Additionally, the January wildfires in Los Angeles did not affect the port. The import container volume at the Port of Los Angeles last month was around 484,000, a 9.5% increase from last year, while the export volume decreased by 10.5% compared to 2024.
The port also transported over 327,000 empty containers last month, a 14% increase from the same period last year. Seroka mentioned, “This usually indicates that more goods will enter the port in the coming weeks and months.”
He attributed the port’s unusually busy activity to several reasons. In addition to strong consumer demand driven by the robust U.S. economy and labor negotiations at eastern ports, the biggest reason was related to tariff policies: retailers wanted to expedite imports before the expected tariff hikes on goods from China, Mexico, and Canada by the Trump administration take effect.
Seroka pointed out that many businesses had previously worried about shortages of goods due to Chinese New Year factory closures, prompting them to import goods in advance. As factories resume normal operations, February’s cargo volume may decline, but he anticipates that trade volumes will remain high in the coming months.

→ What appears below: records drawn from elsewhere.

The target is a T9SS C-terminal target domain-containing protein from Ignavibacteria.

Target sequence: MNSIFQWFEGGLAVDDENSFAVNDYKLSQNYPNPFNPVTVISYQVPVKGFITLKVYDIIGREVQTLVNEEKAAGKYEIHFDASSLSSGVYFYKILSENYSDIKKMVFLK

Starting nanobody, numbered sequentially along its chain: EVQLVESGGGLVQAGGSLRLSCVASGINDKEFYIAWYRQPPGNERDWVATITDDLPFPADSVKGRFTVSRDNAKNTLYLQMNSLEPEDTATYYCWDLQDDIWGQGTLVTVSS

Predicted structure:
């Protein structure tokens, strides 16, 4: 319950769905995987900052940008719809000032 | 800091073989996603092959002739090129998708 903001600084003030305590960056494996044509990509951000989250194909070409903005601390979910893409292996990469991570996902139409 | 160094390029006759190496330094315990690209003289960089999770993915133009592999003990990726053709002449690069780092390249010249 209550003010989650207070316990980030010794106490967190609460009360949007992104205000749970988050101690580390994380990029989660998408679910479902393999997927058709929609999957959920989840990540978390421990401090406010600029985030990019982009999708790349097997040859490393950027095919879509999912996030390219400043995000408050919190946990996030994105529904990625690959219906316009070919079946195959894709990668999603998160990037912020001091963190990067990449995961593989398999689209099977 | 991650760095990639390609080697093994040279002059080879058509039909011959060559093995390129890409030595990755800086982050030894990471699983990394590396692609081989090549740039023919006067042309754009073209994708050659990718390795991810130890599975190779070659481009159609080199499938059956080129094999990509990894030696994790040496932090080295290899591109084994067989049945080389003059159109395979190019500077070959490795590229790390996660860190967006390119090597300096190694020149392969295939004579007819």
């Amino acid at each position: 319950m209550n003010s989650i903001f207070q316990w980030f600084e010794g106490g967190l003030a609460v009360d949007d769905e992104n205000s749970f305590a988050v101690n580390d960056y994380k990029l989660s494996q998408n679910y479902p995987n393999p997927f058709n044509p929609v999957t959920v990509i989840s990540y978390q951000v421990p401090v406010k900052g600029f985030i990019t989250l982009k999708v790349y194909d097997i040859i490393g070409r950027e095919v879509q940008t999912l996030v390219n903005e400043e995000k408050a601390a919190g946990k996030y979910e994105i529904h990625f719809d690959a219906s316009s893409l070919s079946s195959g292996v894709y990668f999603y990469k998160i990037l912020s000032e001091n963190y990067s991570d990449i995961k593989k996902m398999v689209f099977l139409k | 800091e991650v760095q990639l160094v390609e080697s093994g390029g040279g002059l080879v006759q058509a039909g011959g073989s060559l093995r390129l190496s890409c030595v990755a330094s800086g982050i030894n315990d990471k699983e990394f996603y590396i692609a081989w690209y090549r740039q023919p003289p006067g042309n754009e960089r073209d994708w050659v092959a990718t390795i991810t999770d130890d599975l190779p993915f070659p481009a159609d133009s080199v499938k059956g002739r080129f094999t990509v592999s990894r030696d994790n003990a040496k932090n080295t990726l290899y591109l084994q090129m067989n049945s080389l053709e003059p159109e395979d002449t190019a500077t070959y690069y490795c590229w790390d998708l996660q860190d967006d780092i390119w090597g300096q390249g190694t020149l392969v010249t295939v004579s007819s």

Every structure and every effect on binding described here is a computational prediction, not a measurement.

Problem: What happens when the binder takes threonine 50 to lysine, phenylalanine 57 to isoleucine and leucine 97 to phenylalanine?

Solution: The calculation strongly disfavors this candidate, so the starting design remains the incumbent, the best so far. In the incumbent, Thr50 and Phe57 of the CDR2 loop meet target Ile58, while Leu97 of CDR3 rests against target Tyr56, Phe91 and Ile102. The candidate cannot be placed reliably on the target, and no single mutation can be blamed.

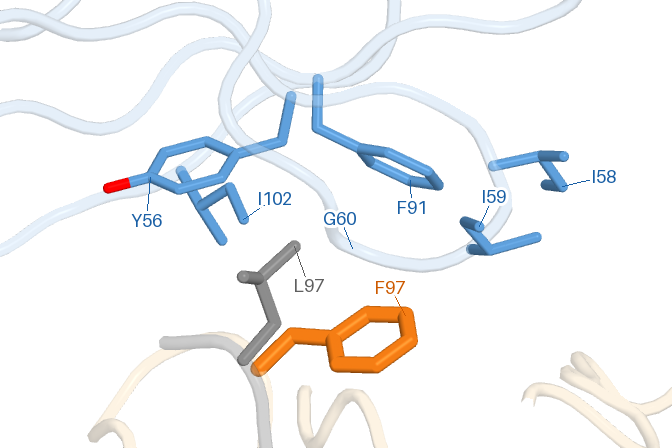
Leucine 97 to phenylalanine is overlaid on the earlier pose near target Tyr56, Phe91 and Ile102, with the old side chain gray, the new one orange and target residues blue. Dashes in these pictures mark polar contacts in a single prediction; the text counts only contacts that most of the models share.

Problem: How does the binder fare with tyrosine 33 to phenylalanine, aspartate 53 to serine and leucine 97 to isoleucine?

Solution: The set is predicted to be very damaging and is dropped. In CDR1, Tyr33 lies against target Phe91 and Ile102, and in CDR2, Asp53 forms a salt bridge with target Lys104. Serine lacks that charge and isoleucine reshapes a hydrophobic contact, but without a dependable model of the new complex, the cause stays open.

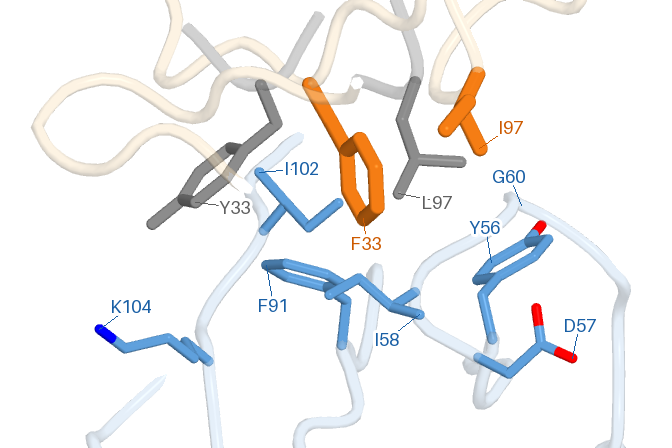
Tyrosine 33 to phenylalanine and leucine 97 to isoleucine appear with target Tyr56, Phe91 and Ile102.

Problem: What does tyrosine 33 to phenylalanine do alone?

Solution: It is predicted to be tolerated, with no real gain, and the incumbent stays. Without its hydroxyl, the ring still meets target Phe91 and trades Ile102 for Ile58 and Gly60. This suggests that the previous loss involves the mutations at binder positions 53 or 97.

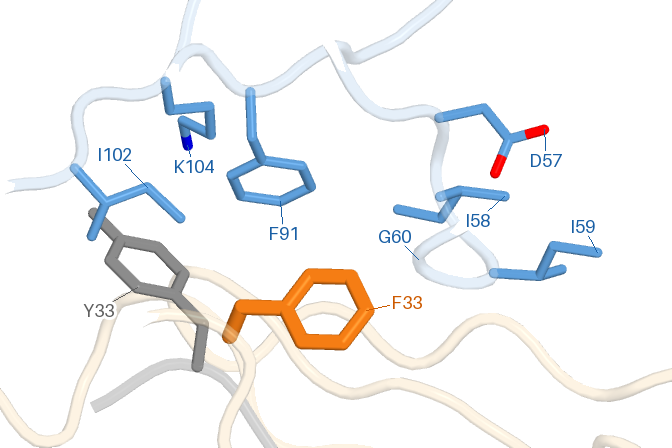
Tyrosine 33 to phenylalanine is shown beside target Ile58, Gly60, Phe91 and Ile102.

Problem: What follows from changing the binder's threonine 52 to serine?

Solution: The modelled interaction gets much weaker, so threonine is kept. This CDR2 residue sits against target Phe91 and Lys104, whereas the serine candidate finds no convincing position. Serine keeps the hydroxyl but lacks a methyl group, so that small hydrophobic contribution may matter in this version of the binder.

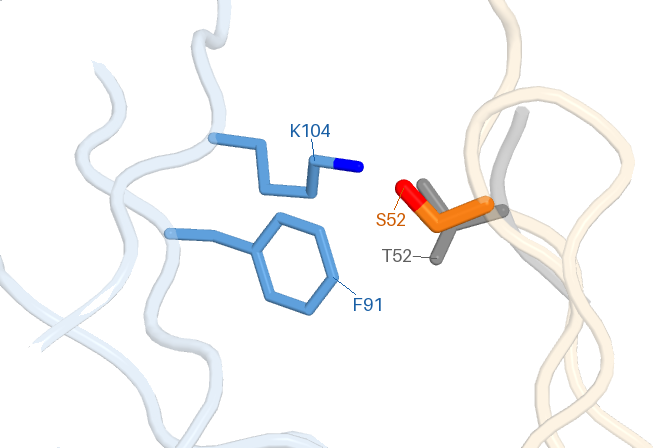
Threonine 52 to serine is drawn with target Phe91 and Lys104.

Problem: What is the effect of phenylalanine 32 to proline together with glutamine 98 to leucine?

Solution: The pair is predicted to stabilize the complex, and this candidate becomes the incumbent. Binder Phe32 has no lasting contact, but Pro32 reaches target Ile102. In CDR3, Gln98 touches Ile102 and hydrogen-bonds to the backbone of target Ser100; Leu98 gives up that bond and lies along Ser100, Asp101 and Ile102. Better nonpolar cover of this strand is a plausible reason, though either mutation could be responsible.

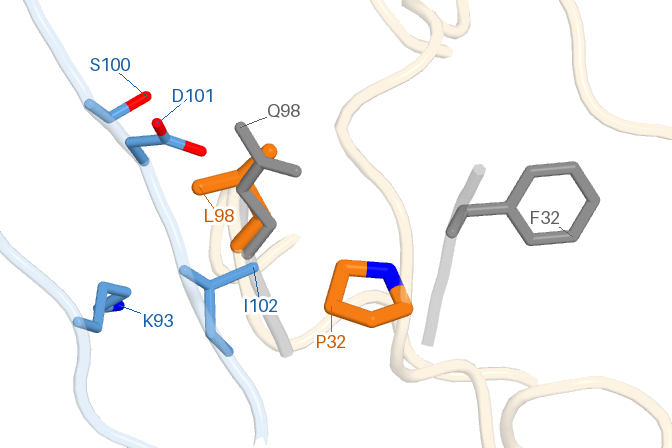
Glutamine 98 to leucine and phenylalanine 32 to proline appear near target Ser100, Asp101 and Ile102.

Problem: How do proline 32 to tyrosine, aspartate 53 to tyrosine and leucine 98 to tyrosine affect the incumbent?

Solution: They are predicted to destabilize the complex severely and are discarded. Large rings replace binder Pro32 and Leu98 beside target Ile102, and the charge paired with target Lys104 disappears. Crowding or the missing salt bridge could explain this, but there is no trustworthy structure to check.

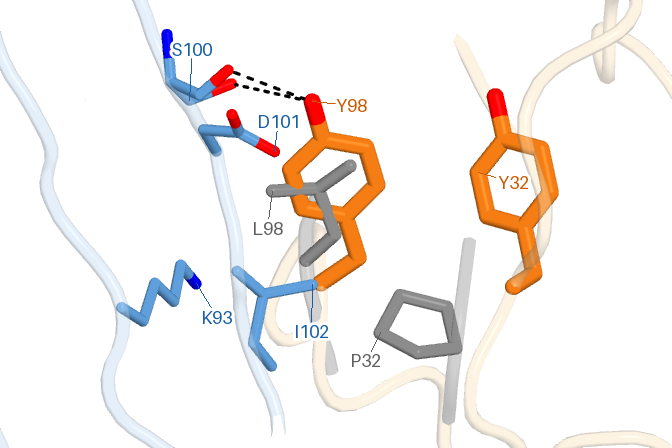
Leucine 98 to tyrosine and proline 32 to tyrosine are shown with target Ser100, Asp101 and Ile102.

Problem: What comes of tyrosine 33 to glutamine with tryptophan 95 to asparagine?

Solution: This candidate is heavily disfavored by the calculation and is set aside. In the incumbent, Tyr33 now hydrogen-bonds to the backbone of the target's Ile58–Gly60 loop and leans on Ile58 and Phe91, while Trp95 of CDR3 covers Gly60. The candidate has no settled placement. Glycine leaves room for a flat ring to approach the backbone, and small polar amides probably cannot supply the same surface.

“We have experience in this regard. Since the tariffs implemented in the spring of 2018, we have seen a significant increase in cargo volume before a sharp decline afterward, and the situation is the same now,” he said.

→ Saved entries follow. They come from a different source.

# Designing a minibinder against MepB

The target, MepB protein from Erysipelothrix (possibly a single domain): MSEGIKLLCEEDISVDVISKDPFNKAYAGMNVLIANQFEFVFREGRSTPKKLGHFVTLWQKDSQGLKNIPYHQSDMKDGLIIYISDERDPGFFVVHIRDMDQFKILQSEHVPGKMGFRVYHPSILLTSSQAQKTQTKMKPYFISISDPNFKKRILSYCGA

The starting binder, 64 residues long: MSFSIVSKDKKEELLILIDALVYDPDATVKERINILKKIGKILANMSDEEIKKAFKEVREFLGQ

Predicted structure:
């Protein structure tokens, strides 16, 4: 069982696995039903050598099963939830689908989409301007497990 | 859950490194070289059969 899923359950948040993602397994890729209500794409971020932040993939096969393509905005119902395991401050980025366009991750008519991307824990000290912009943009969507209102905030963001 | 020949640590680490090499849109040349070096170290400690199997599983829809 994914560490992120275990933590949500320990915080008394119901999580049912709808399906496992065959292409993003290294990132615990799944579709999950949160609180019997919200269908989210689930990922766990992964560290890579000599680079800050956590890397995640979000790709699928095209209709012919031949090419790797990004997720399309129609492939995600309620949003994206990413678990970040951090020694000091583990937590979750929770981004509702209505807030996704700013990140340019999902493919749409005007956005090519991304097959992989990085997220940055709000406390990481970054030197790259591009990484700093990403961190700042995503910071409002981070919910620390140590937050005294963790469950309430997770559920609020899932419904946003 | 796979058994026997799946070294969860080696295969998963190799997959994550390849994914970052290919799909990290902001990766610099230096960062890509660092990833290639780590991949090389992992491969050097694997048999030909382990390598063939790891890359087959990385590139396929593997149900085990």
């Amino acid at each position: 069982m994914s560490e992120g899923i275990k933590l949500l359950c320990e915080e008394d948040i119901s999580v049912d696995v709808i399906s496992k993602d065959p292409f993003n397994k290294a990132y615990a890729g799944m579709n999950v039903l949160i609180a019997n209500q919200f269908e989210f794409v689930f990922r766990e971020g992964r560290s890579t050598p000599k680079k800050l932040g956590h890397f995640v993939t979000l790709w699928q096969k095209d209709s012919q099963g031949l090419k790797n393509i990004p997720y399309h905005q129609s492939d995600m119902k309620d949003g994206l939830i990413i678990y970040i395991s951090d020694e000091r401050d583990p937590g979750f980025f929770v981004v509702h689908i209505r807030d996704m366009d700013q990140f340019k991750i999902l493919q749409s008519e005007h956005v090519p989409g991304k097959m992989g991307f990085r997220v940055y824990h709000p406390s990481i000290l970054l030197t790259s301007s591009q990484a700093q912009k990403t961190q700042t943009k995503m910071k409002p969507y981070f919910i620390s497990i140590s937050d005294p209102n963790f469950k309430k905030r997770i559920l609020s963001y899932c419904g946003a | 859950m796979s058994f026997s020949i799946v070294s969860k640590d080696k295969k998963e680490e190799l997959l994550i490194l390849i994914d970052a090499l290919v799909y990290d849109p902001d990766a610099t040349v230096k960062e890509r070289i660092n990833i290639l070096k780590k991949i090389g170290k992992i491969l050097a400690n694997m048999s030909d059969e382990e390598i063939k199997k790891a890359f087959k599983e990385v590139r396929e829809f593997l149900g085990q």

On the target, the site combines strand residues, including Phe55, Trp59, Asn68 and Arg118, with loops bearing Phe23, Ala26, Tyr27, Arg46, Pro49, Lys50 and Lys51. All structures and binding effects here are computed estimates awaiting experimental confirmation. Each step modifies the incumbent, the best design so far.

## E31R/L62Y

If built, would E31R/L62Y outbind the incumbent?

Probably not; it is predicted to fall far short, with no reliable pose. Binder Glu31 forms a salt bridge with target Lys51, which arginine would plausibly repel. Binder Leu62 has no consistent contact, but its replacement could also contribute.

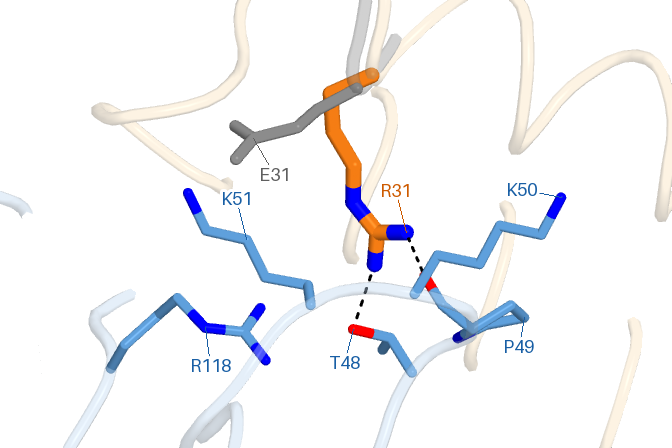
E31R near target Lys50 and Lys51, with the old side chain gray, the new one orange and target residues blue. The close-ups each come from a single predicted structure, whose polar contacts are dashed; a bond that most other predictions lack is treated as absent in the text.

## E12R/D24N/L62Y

Currently, the U.S. has started imposing a 10% tariff on China, with Trump previously mentioning a possible increase to 60% during his campaign. To save costs, many manufacturers are considering moving factories out of China, which may further reduce imports from China.

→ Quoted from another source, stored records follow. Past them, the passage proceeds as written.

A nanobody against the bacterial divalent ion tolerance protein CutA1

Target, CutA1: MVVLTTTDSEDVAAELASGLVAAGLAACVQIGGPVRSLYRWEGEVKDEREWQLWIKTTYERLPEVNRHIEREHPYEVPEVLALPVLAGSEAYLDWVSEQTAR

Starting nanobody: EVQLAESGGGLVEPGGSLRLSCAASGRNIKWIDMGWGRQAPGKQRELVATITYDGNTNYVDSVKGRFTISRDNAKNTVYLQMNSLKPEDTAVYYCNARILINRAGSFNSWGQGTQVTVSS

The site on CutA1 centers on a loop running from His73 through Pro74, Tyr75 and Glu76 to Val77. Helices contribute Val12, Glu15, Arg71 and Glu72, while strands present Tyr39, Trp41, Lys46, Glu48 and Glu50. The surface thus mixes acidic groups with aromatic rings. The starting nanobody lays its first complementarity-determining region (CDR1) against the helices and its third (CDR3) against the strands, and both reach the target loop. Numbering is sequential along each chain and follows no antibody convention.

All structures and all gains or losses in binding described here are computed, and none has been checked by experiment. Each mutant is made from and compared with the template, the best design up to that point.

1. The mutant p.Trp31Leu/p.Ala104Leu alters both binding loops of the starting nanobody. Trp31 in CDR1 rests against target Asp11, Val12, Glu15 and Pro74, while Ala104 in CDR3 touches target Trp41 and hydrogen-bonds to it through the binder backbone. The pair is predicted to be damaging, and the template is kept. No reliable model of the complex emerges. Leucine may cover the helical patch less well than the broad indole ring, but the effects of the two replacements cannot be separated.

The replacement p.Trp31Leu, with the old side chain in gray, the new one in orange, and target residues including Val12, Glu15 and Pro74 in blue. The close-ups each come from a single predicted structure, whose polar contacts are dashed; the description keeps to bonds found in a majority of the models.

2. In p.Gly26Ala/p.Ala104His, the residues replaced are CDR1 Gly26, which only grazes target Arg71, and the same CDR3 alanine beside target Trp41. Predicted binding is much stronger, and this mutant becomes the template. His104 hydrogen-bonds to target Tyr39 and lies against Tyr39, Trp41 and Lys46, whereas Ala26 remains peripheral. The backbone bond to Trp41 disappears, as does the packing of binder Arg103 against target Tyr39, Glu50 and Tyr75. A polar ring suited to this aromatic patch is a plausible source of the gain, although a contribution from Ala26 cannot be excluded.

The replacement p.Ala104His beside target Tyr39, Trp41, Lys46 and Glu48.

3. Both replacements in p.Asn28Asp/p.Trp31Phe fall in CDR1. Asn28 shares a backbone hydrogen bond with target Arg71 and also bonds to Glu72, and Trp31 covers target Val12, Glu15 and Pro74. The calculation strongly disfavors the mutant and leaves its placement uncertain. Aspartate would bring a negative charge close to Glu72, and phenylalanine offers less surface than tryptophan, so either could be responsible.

Seroka commented at the press conference, “China (container volume) used to account for 57% of our business, now it’s about 45%, and it’s likely to continue to decrease in the future.”
Furthermore, the U.S. is set to end the suspension of a 25% tariff on Canada and Mexico on March 6th. Trump recently declared that, “for fairness,” a full-scale reciprocal tariff will be imposed on all U.S. trading partners.
Rachel Michelin, Chair of the California Retailers Association (CRA), expressed concerns that while some large retailers may be able to adjust flexibly, import early, and minimize the impact of increased costs due to tariffs, “I am concerned that small businesses and small retailers may not have enough capacity to bear all the additional costs that may arise. This is a form of uncertainty and pressure.”
Despite the impressive performance of the port, Seroka noted that a new set of data has raised concerns for them: in January, total retail sales in the U.S. decreased by 0.9%, marking the largest decline in nearly two years. While winter storms sweeping through most parts of the U.S. and the Los Angeles wildfires were the main reasons for this decline, “it may also indicate that consumers are beginning to pull back.”
Michelin added that in addition to the pressure and uncertainty brought by tariffs, rising prices and California’s excessive regulation of small businesses are also contributing factors.
She stated that excessive regulation not only hinders businesses but also imposes additional expenses on consumers, “every time California introduces regulations or passes those bills, costs are incurred, and these costs will also be passed on to consumers.”
“The consumers’ purchasing power is reaching a critical point. I believe consumers’ ability to bear is limited. We can only observe what will happen next,” she said.